### Your goal
An image-free reproduction of the data below is needed: print it exactly.

### Supplied entries
···

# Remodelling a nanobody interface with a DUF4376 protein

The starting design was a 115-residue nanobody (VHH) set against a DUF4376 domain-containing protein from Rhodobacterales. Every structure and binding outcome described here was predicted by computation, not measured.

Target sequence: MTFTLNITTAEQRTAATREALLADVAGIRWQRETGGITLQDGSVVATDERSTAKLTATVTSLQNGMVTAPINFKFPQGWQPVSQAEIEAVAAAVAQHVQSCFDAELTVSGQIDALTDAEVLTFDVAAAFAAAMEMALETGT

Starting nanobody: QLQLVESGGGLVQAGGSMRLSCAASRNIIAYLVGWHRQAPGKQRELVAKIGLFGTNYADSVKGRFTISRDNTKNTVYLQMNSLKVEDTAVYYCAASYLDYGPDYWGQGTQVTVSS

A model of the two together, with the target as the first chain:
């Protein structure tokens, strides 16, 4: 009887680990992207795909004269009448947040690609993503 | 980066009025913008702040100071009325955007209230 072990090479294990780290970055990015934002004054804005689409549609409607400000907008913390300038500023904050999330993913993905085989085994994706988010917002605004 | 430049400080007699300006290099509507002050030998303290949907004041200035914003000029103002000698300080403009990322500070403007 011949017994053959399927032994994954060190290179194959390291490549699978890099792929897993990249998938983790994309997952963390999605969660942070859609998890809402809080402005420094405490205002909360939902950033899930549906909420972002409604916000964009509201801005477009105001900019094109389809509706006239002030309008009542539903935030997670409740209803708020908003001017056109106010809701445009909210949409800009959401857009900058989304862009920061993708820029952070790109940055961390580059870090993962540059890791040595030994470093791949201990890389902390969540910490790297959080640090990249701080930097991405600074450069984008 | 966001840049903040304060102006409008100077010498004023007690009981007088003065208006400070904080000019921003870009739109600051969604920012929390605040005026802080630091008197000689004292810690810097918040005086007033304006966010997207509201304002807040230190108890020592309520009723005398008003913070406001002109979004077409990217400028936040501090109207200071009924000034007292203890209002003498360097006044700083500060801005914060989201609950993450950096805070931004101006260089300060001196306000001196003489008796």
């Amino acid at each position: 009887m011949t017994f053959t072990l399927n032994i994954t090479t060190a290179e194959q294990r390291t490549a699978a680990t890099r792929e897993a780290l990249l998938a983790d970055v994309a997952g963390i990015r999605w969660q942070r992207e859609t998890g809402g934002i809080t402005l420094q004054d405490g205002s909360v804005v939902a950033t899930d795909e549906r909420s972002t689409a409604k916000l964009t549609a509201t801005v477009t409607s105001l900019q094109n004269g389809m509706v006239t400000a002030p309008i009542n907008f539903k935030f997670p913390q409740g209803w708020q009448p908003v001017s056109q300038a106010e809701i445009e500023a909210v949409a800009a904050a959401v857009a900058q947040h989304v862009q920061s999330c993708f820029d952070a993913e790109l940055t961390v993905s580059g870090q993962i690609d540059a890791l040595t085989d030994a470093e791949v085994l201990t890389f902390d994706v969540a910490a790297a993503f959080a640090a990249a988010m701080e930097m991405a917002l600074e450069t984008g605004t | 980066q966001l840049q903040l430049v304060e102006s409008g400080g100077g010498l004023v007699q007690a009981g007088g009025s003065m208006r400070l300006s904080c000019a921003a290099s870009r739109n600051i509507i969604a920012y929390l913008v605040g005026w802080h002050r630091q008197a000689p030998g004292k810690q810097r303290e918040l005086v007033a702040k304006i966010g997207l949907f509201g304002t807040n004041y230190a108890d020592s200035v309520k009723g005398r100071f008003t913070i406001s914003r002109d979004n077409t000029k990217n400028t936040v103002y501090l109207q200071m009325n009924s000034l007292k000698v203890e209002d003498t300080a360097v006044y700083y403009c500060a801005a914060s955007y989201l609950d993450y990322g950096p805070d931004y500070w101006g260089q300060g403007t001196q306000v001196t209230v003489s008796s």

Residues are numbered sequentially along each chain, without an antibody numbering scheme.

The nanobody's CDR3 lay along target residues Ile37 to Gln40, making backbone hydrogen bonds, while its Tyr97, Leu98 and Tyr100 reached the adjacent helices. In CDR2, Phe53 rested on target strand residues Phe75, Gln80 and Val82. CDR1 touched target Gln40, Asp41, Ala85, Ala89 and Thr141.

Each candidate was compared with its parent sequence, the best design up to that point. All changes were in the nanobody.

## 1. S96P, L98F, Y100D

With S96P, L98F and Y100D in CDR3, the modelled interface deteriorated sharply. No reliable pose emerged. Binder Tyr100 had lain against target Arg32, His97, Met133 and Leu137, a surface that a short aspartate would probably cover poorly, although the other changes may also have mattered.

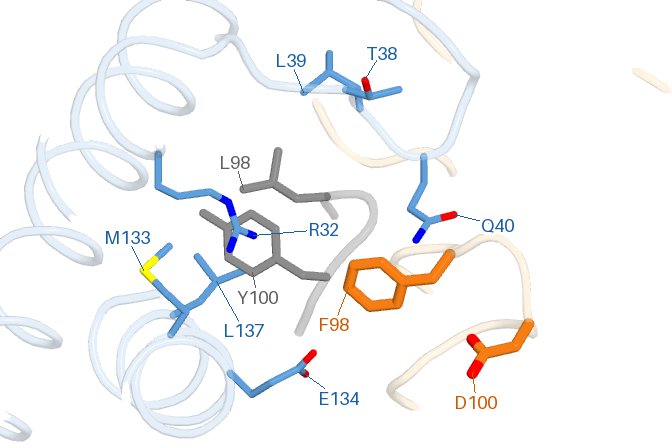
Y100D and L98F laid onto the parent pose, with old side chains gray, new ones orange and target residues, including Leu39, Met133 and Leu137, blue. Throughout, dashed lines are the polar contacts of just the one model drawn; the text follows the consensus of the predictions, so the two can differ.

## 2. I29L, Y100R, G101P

···

### Task response
# Remodelling a nanobody interface with a DUF4376 protein

The starting design was a 115-residue nanobody (VHH) set against a DUF4376 domain-containing protein from Rhodobacterales. Every structure and binding outcome described here was predicted by computation, not measured.

Target sequence: MTFTLNITTAEQRTAATREALLADVAGIRWQRETGGITLQDGSVVATDERSTAKLTATVTSLQNGMVTAPINFKFPQGWQPVSQAEIEAVAAAVAQHVQSCFDAELTVSGQIDALTDAEVLTFDVAAAFAAAMEMALETGT

Starting nanobody: QLQLVESGGGLVQAGGSMRLSCAASRNIIAYLVGWHRQAPGKQRELVAKIGLFGTNYADSVKGRFTISRDNTKNTVYLQMNSLKVEDTAVYYCAASYLDYGPDYWGQGTQVTVSS

A model of the two together, with the target as the first chain:
């Protein structure tokens, strides 16, 4: 009887680990992207795909004269009448947040690609993503 | 980066009025913008702040100071009325955007209230 072990090479294990780290970055990015934002004054804005689409549609409607400000907008913390300038500023904050999330993913993905085989085994994706988010917002605004 | 430049400080007699300006290099509507002050030998303290949907004041200035914003000029103002000698300080403009990322500070403007 011949017994053959399927032994994954060190290179194959390291490549699978890099792929897993990249998938983790994309997952963390999605969660942070859609998890809402809080402005420094405490205002909360939902950033899930549906909420972002409604916000964009509201801005477009105001900019094109389809509706006239002030309008009542539903935030997670409740209803708020908003001017056109106010809701445009909210949409800009959401857009900058989304862009920061993708820029952070790109940055961390580059870090993962540059890791040595030994470093791949201990890389902390969540910490790297959080640090990249701080930097991405600074450069984008 | 966001840049903040304060102006409008100077010498004023007690009981007088003065208006400070904080000019921003870009739109600051969604920012929390605040005026802080630091008197000689004292810690810097918040005086007033304006966010997207509201304002807040230190108890020592309520009723005398008003913070406001002109979004077409990217400028936040501090109207200071009924000034007292203890209002003498360097006044700083500060801005914060989201609950993450950096805070931004101006260089300060001196306000001196003489008796």
């Amino acid at each position: 009887m011949t017994f053959t072990l399927n032994i994954t090479t060190a290179e194959q294990r390291t490549a699978a680990t890099r792929e897993a780290l990249l998938a983790d970055v994309a997952g963390i990015r999605w969660q942070r992207e859609t998890g809402g934002i809080t402005l420094q004054d405490g205002s909360v804005v939902a950033t899930d795909e549906r909420s972002t689409a409604k916000l964009t549609a509201t801005v477009t409607s105001l900019q094109n004269g389809m509706v006239t400000a002030p309008i009542n907008f539903k935030f997670p913390q409740g209803w708020q009448p908003v001017s056109q300038a106010e809701i445009e500023a909210v949409a800009a904050a959401v857009a900058q947040h989304v862009q920061s999330c993708f820029d952070a993913e790109l940055t961390v993905s580059g870090q993962i690609d540059a890791l040595t085989d030994a470093e791949v085994l201990t890389f902390d994706v969540a910490a790297a993503f959080a640090a990249a988010m701080e930097m991405a917002l600074e450069t984008g605004t | 980066q966001l840049q903040l430049v304060e102006s409008g400080g100077g010498l004023v007699q007690a009981g007088g009025s003065m208006r400070l300006s904080c000019a921003a290099s870009r739109n600051i509507i969604a920012y929390l913008v605040g005026w802080h002050r630091q008197a000689p030998g004292k810690q810097r303290e918040l005086v007033a702040k304006i966010g997207l949907f509201g304002t807040n004041y230190a108890d020592s200035v309520k009723g005398r100071f008003t913070i406001s914003r002109d979004n077409t000029k990217n400028t936040v103002y501090l109207q200071m009325n009924s000034l007292k000698v203890e209002d003498t300080a360097v006044y700083y403009c500060a801005a914060s955007y989201l609950d993450y990322g950096p805070d931004y500070w101006g260089q300060g403007t001196q306000v001196t209230v003489s008796s």

Residues are numbered sequentially along each chain, without an antibody numbering scheme.

The nanobody's CDR3 lay along target residues Ile37 to Gln40, making backbone hydrogen bonds, while its Tyr97, Leu98 and Tyr100 reached the adjacent helices. In CDR2, Phe53 rested on target strand residues Phe75, Gln80 and Val82. CDR1 touched target Gln40, Asp41, Ala85, Ala89 and Thr141.

Each candidate was compared with its parent sequence, the best design up to that point. All changes were in the nanobody.

## 1. S96P, L98F, Y100D

With S96P, L98F and Y100D in CDR3, the modelled interface deteriorated sharply. No reliable pose emerged. Binder Tyr100 had lain against target Arg32, His97, Met133 and Leu137, a surface that a short aspartate would probably cover poorly, although the other changes may also have mattered.

Y100D and L98F laid onto the parent pose, with old side chains gray, new ones orange and target residues, including Leu39, Met133 and Leu137, blue. Throughout, dashed lines are the polar contacts of just the one model drawn; the text follows the consensus of the predictions, so the two can differ.

## 2. I29L, Y100R, G101P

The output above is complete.